Go through the material underneath and show every line where the string "grazes" occurs.

——

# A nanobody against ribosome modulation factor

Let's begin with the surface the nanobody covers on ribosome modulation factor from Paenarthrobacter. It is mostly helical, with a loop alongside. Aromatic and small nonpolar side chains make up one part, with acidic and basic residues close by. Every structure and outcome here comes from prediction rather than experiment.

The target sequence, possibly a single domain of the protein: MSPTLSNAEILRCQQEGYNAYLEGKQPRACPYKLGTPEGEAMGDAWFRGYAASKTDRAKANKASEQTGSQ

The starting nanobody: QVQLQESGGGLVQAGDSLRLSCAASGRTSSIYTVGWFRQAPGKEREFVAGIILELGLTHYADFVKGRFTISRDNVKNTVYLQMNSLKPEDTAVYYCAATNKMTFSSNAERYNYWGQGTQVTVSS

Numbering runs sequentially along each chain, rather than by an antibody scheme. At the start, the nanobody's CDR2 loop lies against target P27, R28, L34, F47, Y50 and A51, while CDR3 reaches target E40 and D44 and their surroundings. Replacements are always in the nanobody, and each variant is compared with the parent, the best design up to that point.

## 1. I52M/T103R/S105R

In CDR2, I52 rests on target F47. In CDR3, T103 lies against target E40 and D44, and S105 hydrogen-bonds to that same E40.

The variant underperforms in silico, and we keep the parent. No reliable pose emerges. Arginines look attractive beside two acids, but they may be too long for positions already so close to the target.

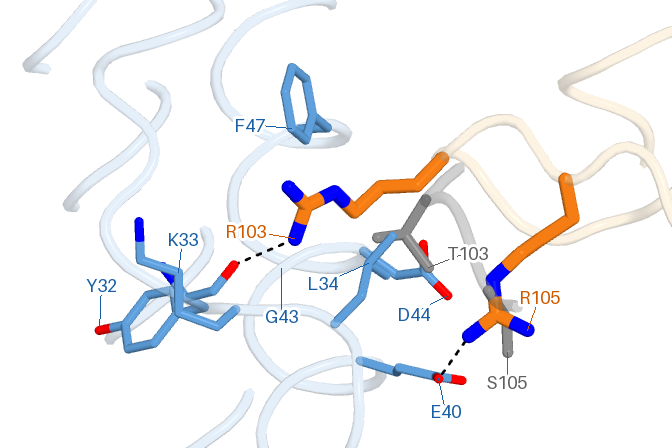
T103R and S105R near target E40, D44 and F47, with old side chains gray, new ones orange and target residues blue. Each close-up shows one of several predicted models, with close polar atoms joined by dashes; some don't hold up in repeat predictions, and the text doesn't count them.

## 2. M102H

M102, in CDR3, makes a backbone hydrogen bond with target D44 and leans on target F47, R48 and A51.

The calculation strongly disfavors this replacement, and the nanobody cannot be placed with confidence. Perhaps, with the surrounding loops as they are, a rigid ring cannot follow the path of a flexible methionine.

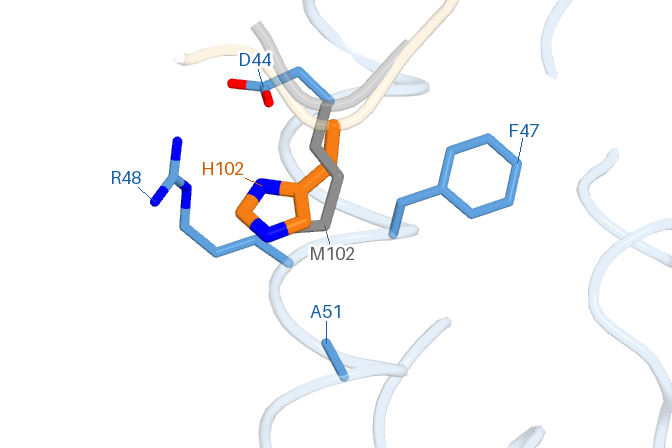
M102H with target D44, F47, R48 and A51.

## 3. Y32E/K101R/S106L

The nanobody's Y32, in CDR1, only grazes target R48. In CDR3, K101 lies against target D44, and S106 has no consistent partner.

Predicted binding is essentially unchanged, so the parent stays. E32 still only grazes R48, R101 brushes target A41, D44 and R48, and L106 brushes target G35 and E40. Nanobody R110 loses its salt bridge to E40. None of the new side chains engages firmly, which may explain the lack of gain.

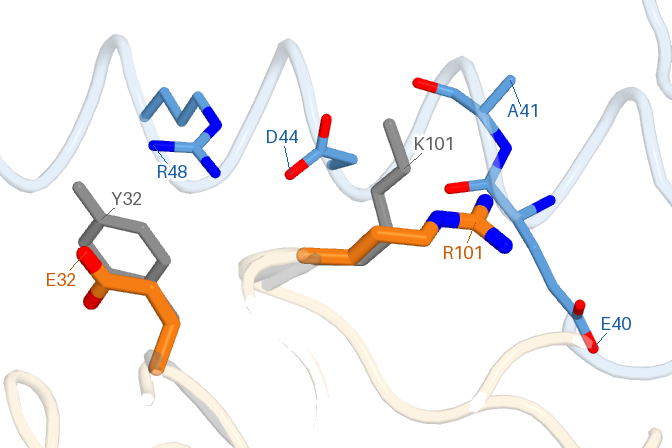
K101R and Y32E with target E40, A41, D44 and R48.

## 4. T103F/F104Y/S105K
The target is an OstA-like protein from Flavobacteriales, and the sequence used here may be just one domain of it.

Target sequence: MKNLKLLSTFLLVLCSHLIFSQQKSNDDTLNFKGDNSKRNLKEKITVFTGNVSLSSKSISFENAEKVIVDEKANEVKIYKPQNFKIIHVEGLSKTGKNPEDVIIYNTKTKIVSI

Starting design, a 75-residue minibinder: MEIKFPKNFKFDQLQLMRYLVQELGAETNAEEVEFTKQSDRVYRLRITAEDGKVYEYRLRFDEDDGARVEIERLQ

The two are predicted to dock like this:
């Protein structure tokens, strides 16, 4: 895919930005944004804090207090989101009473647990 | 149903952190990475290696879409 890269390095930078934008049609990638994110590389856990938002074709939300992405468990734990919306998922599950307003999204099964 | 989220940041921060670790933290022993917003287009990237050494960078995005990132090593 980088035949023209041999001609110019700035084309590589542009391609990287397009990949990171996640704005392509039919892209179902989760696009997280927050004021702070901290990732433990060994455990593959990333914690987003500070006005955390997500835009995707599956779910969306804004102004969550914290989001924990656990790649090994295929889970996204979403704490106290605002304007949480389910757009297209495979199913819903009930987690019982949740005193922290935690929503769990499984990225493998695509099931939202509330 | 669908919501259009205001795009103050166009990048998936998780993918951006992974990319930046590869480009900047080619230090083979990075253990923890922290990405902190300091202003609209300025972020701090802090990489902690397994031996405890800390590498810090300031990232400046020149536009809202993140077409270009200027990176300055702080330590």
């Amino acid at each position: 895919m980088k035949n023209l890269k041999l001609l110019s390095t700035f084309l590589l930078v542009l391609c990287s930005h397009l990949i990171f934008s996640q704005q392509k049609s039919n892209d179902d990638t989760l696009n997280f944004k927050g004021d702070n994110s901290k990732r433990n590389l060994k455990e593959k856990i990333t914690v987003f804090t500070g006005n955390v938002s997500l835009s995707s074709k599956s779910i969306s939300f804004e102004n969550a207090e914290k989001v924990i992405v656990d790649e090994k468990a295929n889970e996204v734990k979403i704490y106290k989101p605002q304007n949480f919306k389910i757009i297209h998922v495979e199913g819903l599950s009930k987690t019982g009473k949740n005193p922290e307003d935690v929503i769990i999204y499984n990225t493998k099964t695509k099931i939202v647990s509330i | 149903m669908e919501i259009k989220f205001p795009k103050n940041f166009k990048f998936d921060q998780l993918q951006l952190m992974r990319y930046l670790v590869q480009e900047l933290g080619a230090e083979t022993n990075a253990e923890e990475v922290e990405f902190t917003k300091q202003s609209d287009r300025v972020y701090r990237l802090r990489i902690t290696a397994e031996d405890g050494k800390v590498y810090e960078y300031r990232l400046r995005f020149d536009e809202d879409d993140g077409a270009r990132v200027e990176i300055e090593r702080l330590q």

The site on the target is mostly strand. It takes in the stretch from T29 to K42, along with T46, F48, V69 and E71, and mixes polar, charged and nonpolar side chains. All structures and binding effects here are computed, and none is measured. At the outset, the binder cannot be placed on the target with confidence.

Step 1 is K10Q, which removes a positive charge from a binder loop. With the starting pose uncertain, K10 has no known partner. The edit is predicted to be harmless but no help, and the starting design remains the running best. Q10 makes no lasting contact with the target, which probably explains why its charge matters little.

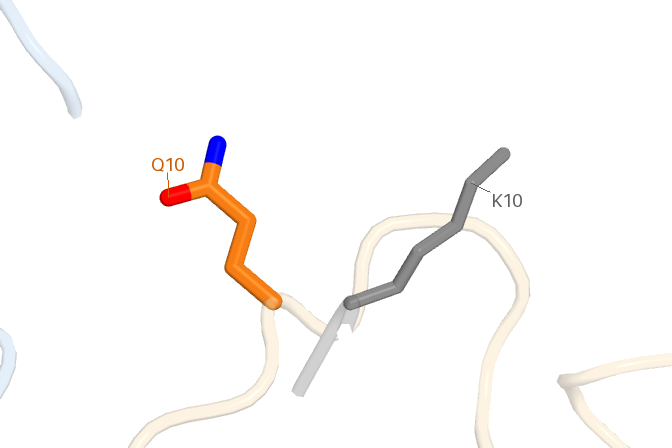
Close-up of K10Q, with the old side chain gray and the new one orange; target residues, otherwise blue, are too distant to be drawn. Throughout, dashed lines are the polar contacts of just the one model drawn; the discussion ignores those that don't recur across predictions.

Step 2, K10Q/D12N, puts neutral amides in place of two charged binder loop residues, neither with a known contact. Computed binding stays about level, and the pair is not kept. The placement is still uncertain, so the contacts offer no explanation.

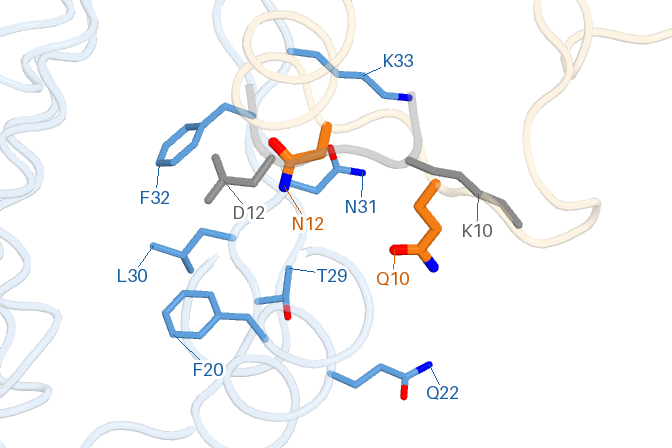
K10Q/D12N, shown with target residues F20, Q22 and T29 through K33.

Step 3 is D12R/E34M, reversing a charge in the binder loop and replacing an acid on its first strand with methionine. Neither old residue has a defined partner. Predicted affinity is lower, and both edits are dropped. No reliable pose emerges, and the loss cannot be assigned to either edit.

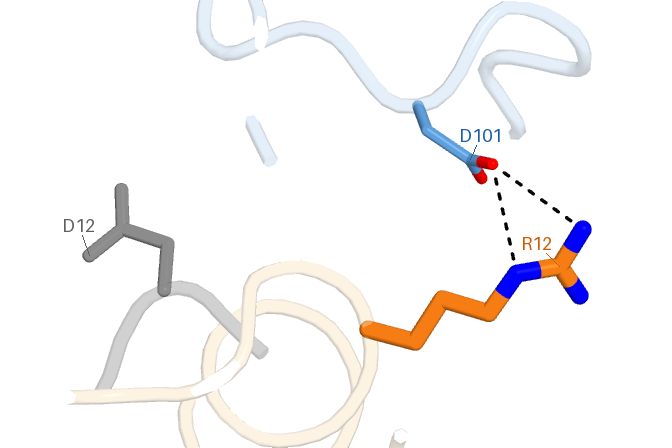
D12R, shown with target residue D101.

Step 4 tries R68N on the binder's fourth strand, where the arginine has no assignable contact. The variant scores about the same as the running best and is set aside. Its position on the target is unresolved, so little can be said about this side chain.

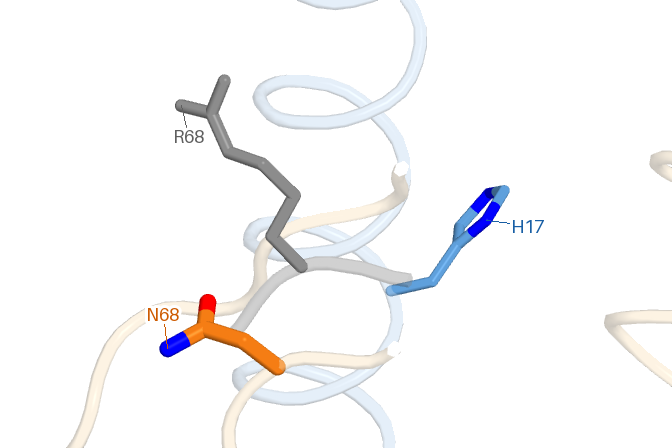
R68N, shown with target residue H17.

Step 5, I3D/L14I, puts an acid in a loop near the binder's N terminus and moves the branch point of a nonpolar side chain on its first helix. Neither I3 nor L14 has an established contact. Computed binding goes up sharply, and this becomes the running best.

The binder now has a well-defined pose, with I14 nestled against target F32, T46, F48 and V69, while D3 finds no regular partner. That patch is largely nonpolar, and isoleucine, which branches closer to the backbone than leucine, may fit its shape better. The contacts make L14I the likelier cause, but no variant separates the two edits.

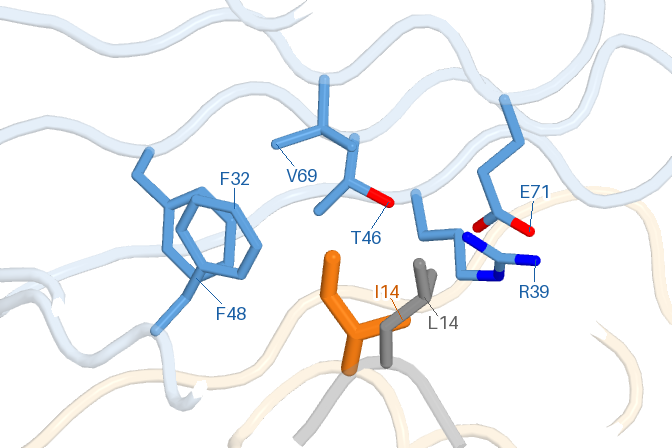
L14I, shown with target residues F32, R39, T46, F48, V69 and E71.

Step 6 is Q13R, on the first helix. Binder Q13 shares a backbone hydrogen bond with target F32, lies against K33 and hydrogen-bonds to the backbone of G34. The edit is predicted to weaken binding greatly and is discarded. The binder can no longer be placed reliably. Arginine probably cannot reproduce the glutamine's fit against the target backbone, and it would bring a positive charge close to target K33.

——

▶ [Answer box]
The nanobody's Y32, in CDR1, only grazes target R48. In CDR3, K101 lies against target D44, and S106 has no consistent partner.
Predicted binding is essentially unchanged, so the parent stays. E32 still only grazes R48, R101 brushes target A41, D44 and R48, and L106 brushes target G35 and E40. Nanobody R110 loses its salt bridge to E40. None of the new side chains engages firmly, which may explain the lack of gain.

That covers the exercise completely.